Paper review: Analysis and Simulation of a Fair Queueing Algorithm

Reviewer: Jason Oh

  1. The purpose of this paper is to introduce, analyze and simulate an algorithm that provides fair queueing of traffic.
  2. This paper mainly presents a new analysis of an algorithm based on previous work by J. Nagle. The modification to Nagle's algorithm comes primarily in his treatment of packet length as well as promptness allocation. The authors come up with their version by first setting their design requirements for a fair queueing algorithm, explaining where Nagle's work falls short, and then introducing their own algorithm.
  3. First-come-first-serve queueing algorithms do not provide a fair allocation of bandwidth, do not provide lower delay for sources using less bandwidth, and does not protect from malicious sources.
  4. This paper rates around a 4 for its contribution because they provide a novel approach to bandwidth sharing that provides measurable improvements over current first-come-first-serve queueing algorithms.
  5. Their approach is methodical and thorough.
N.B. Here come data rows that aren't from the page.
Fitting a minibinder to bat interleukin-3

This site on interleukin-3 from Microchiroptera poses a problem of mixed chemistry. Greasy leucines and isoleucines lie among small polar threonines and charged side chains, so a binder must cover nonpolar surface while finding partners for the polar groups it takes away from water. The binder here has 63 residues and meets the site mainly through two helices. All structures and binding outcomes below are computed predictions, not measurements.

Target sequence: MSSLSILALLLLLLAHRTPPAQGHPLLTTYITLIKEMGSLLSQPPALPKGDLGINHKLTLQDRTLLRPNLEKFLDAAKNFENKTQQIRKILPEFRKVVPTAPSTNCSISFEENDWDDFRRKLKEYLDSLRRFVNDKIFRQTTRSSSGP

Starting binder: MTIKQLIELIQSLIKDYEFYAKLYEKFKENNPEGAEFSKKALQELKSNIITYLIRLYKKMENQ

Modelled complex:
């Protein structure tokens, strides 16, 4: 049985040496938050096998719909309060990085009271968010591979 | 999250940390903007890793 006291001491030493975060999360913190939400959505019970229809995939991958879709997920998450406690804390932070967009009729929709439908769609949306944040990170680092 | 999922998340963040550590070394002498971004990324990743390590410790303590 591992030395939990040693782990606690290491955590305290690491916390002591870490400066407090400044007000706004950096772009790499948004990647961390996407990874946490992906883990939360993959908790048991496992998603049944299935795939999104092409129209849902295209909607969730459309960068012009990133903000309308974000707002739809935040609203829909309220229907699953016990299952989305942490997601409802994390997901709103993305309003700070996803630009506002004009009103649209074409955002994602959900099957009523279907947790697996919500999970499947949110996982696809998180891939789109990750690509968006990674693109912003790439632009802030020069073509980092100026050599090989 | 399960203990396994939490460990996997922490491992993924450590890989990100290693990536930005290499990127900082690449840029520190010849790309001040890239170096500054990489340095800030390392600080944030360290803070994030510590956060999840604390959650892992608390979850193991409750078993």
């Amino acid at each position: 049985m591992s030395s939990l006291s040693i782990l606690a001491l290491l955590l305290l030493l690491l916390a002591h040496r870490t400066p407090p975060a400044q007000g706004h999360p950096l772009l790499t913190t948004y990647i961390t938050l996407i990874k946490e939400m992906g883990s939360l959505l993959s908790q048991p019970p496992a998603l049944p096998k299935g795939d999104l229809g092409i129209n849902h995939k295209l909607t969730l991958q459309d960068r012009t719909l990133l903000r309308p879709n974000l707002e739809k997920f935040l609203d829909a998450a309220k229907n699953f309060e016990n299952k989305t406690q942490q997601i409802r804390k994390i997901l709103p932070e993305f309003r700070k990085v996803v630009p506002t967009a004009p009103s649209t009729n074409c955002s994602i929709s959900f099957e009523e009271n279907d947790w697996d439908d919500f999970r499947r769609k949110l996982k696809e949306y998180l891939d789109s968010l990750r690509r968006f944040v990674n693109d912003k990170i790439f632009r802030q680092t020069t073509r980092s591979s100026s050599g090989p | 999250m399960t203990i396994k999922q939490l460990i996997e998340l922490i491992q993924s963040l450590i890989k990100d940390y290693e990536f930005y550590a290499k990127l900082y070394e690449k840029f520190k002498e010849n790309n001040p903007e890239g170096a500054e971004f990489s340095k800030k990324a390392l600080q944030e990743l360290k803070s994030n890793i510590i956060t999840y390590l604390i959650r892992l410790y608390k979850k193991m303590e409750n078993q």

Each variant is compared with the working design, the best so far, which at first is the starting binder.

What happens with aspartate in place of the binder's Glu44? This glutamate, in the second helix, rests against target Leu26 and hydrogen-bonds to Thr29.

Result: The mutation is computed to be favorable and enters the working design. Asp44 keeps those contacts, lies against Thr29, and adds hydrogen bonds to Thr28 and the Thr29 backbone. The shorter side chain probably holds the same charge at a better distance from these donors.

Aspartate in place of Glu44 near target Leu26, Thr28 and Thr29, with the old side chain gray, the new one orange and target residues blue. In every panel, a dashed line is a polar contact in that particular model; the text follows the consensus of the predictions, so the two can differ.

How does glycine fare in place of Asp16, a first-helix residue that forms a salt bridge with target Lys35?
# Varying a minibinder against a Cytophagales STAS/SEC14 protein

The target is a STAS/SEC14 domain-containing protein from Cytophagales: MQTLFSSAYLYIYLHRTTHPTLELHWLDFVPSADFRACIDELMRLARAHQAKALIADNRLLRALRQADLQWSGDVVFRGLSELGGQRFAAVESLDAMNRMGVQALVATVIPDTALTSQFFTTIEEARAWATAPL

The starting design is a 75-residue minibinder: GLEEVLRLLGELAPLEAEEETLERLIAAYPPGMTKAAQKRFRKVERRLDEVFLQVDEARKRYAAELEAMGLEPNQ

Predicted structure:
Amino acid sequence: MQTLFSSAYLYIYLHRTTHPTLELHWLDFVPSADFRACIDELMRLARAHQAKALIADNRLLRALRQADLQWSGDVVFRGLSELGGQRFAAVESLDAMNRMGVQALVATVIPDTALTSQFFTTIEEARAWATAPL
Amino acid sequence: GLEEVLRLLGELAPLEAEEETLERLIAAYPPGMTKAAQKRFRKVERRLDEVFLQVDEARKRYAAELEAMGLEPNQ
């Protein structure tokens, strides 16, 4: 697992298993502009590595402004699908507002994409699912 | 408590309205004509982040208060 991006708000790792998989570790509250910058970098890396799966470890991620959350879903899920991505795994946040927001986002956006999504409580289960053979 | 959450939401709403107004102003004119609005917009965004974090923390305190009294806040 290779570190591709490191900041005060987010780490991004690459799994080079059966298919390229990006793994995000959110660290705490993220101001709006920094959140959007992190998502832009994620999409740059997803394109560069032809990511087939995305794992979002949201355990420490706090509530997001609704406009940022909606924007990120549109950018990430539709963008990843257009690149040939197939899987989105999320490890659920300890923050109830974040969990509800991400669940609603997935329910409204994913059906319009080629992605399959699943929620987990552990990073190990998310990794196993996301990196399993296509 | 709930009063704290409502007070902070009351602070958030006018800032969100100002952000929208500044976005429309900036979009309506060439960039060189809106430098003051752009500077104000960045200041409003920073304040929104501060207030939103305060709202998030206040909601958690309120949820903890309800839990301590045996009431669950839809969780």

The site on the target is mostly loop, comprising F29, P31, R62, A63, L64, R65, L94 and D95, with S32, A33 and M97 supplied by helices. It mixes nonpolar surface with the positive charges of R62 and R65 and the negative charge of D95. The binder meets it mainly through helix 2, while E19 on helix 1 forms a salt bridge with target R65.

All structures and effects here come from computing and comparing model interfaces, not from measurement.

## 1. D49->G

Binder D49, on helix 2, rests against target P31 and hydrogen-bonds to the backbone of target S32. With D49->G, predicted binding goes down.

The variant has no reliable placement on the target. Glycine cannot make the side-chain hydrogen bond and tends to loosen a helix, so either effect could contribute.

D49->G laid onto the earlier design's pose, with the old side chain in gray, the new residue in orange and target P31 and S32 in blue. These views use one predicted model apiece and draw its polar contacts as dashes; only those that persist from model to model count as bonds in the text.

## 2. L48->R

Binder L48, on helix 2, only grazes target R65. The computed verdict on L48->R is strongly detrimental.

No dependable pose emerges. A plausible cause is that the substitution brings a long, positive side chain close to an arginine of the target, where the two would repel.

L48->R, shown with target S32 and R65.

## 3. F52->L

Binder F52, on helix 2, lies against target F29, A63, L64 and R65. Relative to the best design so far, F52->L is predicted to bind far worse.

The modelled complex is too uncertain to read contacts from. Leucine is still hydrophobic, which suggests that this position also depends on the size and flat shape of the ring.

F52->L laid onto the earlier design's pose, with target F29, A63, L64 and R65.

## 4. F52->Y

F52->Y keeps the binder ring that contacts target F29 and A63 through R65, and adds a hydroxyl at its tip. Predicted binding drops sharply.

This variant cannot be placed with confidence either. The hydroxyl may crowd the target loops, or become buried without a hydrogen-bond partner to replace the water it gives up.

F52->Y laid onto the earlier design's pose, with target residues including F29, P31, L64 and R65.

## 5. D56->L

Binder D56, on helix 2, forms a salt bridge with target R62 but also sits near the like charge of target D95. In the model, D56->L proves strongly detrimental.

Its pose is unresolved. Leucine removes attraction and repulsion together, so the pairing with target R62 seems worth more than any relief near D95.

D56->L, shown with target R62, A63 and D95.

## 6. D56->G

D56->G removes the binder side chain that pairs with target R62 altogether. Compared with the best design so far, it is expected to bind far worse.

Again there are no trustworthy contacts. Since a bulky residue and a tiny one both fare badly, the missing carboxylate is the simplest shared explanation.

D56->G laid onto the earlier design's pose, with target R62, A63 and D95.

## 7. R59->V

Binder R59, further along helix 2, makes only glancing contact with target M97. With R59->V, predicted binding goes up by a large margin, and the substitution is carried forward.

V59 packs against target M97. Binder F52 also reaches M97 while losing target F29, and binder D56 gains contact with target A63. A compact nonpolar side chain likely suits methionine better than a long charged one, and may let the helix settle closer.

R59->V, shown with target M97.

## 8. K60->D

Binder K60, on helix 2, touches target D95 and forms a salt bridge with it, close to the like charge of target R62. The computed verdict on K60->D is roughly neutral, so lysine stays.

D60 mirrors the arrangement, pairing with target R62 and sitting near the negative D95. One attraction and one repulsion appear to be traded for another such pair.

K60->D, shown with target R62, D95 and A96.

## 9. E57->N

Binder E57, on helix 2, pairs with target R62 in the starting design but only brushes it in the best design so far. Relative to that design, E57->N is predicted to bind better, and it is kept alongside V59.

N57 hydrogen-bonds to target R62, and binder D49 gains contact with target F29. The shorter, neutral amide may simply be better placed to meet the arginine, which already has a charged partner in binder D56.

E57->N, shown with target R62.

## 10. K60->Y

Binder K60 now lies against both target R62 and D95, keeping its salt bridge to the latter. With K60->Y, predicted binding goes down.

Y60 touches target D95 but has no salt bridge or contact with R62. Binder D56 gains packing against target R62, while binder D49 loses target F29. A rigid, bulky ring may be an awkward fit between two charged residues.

They set design requirements, meet them with their algorithm, create an implementation, and provide data from a simulation to back up their analysis.
  6. The authors address two objections to the fair queueing approach. One is that some source-destination pairs, such as file server or mail server pairs, need more than their fair share of bandwidth. The question that the authors leave open is whether gateways can be built to satisfy the requirements of fair queueing.